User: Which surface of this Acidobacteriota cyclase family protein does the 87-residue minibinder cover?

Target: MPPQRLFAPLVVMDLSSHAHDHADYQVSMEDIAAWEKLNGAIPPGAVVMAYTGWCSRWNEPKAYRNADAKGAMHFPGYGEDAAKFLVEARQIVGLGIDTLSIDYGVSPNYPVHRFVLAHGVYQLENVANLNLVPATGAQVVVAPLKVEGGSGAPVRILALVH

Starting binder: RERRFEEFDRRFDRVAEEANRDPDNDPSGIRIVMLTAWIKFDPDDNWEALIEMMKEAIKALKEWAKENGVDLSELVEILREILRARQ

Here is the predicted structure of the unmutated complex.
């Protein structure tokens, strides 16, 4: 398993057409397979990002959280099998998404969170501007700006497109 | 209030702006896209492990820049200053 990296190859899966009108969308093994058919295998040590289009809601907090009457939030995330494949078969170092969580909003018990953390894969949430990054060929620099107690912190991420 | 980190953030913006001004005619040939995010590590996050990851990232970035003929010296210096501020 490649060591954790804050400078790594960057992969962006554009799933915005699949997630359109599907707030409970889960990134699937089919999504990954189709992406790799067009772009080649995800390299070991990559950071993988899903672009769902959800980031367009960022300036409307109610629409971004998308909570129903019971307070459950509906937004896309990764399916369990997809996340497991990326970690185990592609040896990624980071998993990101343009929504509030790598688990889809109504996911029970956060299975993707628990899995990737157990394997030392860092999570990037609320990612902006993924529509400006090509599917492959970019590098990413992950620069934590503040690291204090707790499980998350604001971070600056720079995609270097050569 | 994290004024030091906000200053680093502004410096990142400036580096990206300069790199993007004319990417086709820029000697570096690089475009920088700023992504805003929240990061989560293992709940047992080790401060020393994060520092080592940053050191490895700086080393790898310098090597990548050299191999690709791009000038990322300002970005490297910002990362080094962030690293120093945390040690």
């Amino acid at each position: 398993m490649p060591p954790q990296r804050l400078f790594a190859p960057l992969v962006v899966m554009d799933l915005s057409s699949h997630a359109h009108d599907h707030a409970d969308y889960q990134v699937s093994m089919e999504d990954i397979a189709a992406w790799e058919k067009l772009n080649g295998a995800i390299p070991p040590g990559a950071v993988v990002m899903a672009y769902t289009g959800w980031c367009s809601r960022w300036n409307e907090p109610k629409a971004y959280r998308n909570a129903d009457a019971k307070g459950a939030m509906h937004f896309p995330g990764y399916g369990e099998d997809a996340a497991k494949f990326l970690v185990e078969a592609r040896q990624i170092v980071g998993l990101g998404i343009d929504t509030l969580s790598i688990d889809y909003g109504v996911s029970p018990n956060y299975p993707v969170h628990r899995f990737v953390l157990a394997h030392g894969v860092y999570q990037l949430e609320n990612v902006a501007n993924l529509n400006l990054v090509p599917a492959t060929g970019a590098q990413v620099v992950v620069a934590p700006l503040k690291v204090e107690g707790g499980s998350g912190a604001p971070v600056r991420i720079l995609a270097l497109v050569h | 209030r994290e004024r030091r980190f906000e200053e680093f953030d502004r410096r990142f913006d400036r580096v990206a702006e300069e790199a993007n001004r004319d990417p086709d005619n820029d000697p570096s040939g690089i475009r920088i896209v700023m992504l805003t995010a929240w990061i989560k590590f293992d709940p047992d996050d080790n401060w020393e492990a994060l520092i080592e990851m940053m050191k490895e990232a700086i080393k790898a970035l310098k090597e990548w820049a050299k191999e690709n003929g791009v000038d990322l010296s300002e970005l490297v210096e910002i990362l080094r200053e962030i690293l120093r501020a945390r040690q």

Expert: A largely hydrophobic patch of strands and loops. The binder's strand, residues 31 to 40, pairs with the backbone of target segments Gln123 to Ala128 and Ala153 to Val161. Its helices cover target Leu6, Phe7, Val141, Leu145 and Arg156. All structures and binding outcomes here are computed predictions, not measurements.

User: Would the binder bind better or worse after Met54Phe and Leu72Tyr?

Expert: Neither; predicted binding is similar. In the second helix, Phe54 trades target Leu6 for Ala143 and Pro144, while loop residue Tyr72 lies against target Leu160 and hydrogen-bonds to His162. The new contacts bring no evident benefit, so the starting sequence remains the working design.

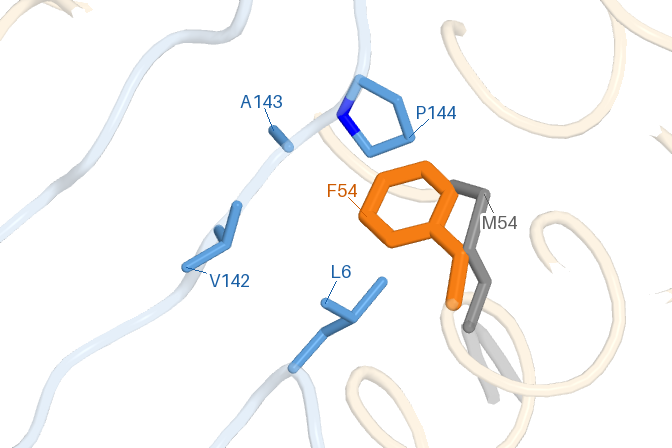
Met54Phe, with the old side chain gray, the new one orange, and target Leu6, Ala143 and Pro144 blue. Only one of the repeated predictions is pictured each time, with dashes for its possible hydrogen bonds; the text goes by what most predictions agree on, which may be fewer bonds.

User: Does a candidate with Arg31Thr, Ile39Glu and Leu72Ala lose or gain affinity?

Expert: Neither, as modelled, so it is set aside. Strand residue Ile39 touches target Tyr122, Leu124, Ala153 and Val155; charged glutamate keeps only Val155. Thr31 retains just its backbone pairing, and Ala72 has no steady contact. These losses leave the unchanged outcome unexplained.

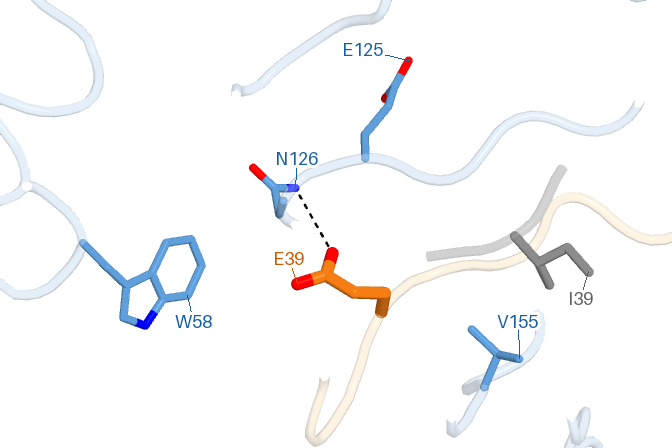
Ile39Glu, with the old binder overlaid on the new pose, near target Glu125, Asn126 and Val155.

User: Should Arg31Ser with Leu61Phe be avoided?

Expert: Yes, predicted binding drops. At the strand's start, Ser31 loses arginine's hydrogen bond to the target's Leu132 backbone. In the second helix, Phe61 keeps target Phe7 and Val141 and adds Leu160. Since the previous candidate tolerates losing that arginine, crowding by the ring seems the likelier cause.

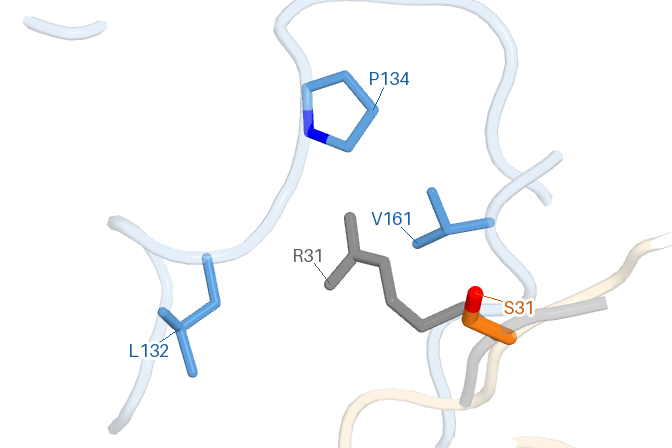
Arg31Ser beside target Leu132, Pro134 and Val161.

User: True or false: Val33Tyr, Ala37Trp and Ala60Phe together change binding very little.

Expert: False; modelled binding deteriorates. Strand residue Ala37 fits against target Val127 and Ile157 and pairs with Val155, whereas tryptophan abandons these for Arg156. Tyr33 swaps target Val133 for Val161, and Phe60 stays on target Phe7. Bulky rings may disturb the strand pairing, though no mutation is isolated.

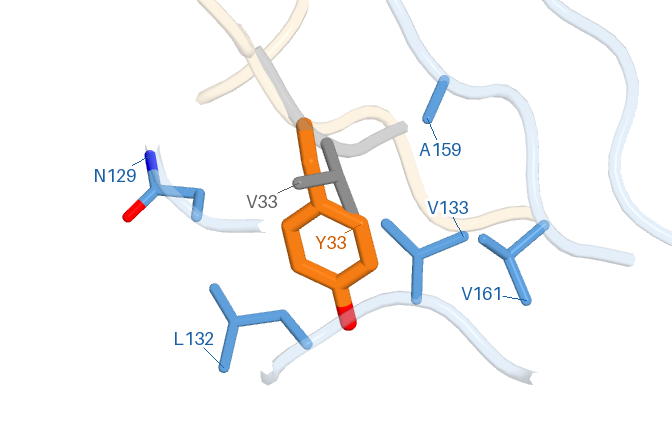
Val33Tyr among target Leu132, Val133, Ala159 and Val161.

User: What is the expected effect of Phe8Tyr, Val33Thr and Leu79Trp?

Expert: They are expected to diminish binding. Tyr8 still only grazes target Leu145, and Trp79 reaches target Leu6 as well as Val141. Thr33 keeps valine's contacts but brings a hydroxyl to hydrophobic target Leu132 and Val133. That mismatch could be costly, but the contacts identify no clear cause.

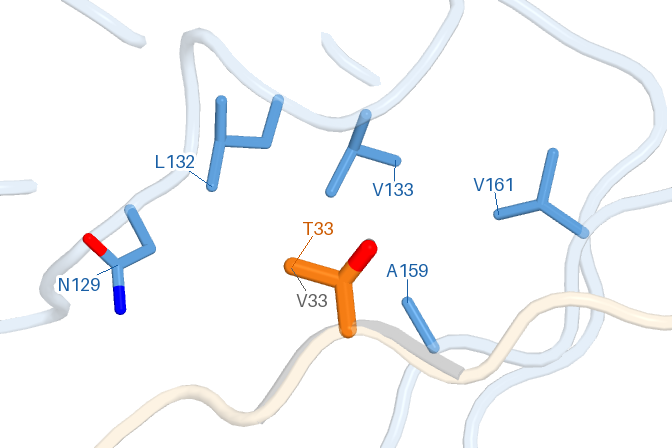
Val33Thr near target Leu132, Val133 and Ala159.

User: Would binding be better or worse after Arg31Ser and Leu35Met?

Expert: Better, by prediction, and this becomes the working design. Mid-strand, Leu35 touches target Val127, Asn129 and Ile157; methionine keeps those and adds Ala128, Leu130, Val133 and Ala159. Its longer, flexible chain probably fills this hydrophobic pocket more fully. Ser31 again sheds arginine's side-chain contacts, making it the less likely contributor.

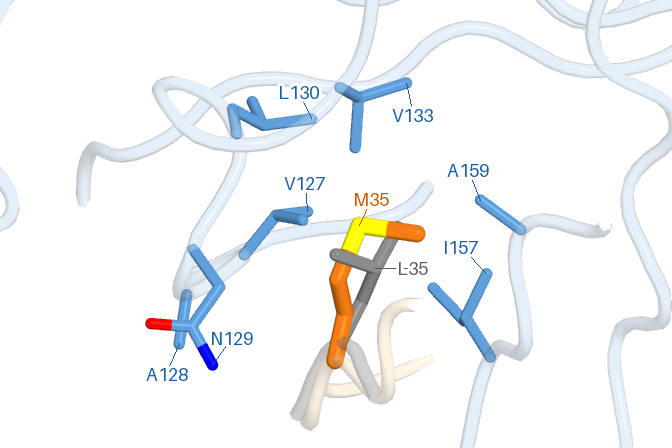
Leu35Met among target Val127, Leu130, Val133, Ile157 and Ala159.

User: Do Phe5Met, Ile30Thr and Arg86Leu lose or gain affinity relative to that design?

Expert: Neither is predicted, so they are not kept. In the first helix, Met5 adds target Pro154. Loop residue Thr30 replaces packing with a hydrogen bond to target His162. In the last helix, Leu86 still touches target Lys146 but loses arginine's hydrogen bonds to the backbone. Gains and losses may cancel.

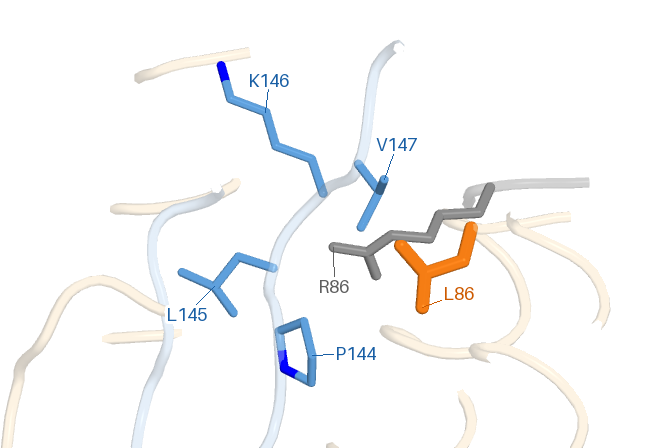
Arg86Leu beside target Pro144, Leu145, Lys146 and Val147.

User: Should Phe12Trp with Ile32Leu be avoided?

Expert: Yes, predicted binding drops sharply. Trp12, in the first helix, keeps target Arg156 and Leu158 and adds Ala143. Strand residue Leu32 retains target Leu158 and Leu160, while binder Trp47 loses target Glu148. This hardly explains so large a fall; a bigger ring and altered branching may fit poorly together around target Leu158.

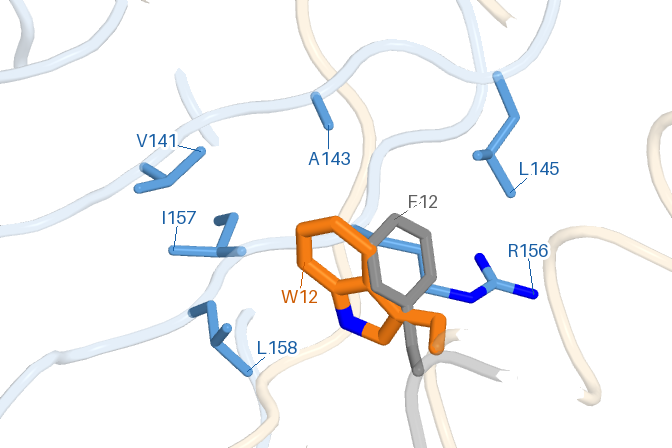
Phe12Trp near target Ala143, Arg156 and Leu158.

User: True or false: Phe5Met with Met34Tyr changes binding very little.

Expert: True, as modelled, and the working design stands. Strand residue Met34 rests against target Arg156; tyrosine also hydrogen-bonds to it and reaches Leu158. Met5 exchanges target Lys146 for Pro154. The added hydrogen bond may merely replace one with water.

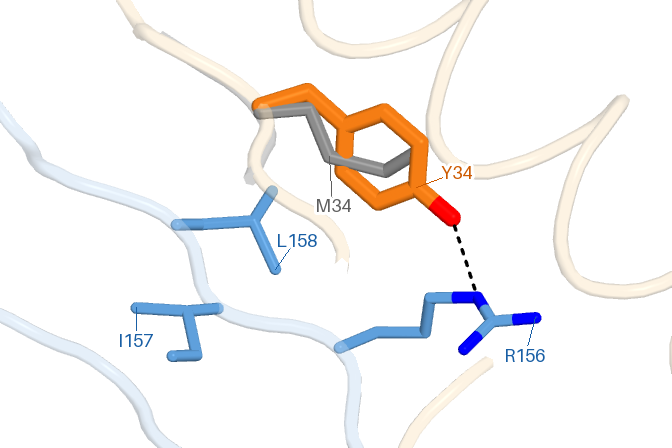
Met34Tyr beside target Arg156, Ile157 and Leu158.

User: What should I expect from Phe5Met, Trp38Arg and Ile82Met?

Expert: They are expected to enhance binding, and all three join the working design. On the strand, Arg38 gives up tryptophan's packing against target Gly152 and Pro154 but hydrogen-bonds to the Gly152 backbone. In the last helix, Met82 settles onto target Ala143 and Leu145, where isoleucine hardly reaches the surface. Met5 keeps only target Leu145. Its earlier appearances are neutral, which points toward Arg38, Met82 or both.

-=-=-

EXERCISE AIM >>
This task calls for each line of the material that contains "candidate".

TASK RESULT >>
User: Does a candidate with Arg31Thr, Ile39Glu and Leu72Ala lose or gain affinity?
Expert: Yes, predicted binding drops. At the strand's start, Ser31 loses arginine's hydrogen bond to the target's Leu132 backbone. In the second helix, Phe61 keeps target Phe7 and Val141 and adds Leu160. Since the previous candidate tolerates losing that arginine, crowding by the ring seems the likelier cause.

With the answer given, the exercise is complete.